Input records START

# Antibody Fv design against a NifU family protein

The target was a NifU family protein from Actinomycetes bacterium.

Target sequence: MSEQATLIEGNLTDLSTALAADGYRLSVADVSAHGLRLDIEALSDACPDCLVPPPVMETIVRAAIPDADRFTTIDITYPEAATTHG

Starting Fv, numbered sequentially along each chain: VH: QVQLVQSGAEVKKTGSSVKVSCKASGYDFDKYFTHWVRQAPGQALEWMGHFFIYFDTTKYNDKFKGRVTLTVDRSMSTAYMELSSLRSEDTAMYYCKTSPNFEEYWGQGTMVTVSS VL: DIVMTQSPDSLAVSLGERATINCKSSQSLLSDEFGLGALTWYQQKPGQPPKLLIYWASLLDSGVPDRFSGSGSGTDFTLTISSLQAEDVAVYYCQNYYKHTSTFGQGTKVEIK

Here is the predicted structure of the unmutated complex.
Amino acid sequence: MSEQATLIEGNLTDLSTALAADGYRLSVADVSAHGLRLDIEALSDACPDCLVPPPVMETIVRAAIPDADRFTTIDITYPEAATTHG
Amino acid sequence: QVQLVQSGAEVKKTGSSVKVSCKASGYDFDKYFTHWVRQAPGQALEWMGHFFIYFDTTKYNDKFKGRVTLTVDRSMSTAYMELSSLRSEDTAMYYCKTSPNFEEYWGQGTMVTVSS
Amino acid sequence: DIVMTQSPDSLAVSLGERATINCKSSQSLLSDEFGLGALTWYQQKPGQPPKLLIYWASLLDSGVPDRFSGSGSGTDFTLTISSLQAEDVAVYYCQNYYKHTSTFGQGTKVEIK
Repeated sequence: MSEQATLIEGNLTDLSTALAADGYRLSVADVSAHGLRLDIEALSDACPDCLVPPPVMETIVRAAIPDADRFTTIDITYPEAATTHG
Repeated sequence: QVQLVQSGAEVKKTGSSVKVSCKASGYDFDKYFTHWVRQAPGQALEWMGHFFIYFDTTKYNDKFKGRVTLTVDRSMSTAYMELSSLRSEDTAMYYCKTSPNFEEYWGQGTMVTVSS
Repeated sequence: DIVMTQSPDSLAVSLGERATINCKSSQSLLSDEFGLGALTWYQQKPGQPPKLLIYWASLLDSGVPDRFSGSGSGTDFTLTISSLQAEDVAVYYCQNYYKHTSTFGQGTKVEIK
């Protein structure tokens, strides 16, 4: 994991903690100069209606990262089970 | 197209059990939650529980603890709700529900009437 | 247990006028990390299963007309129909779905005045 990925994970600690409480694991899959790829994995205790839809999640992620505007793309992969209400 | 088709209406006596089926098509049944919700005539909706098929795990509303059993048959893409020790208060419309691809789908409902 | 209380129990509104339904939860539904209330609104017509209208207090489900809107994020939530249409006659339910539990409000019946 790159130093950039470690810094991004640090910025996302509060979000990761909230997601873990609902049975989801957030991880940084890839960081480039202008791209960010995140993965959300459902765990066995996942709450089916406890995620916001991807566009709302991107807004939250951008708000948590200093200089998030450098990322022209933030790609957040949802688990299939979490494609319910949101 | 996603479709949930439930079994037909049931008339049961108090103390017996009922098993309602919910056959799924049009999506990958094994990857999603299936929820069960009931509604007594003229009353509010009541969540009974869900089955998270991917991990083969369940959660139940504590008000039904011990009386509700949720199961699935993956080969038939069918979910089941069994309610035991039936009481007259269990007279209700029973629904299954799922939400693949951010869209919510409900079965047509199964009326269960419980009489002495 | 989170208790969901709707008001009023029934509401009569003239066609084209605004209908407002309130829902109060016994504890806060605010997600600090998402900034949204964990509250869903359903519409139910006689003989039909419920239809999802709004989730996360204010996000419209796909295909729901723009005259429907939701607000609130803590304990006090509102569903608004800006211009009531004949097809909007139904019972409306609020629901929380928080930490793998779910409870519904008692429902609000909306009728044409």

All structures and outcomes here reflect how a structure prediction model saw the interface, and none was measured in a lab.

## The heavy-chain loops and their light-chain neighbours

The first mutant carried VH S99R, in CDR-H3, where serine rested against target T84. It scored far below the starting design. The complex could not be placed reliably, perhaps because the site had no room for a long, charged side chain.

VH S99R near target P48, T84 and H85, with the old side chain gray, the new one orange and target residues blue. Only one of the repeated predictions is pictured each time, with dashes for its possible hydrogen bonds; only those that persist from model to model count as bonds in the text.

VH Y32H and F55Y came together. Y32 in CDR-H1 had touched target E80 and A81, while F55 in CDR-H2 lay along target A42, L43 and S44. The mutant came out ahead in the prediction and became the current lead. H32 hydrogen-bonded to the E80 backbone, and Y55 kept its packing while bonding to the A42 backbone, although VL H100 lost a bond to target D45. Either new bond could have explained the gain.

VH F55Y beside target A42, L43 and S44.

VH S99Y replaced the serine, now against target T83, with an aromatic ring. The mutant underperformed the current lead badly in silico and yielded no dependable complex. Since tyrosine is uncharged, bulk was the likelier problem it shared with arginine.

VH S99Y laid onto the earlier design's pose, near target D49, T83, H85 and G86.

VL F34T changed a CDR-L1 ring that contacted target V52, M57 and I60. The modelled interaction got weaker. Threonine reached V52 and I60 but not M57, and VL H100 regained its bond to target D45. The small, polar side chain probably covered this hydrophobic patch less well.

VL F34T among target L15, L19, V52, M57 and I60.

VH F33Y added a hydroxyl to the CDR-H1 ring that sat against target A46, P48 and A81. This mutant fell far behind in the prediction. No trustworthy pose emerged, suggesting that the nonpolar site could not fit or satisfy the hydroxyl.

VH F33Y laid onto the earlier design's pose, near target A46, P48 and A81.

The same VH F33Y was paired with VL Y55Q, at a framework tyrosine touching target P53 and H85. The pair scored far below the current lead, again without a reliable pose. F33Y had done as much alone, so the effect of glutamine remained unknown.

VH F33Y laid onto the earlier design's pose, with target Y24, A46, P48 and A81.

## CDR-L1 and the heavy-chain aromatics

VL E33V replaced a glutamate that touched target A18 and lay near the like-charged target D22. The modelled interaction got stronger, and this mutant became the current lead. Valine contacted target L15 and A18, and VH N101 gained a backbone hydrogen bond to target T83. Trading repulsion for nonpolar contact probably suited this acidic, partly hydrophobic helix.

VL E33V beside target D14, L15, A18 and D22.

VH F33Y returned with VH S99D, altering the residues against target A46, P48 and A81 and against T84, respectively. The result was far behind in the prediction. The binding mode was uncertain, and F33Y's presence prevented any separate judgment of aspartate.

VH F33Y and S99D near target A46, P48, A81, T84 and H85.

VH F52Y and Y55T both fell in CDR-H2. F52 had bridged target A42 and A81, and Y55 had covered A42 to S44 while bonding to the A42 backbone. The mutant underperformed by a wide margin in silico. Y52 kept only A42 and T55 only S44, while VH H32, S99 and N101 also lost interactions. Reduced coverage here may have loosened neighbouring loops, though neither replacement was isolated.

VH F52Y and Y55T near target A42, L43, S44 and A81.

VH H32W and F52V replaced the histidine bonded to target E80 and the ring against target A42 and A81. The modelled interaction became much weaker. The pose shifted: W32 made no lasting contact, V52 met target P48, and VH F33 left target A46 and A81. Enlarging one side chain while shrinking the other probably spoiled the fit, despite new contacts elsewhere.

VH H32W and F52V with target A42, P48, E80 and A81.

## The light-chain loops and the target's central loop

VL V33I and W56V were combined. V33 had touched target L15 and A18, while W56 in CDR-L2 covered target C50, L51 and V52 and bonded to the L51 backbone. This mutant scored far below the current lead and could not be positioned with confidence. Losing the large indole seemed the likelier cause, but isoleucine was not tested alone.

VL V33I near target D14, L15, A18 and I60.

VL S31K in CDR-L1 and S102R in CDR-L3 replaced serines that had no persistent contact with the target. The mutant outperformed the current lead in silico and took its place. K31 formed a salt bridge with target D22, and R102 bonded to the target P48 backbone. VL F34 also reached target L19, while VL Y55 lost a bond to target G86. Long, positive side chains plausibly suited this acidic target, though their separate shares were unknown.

Input records END

Brief: Using only the listing above, restate exactly the lines from the line containing "VH F55Y beside target A42, L43 and S44." through the line containing "VH S99Y replaced", both included.

Answer box:
VH F55Y beside target A42, L43 and S44.

VH S99Y replaced the serine, now against target T83, with an aromatic ring. The mutant underperformed the current lead badly in silico and yielded no dependable complex. Since tyrosine is uncharged, bulk was the likelier problem it shared with arginine.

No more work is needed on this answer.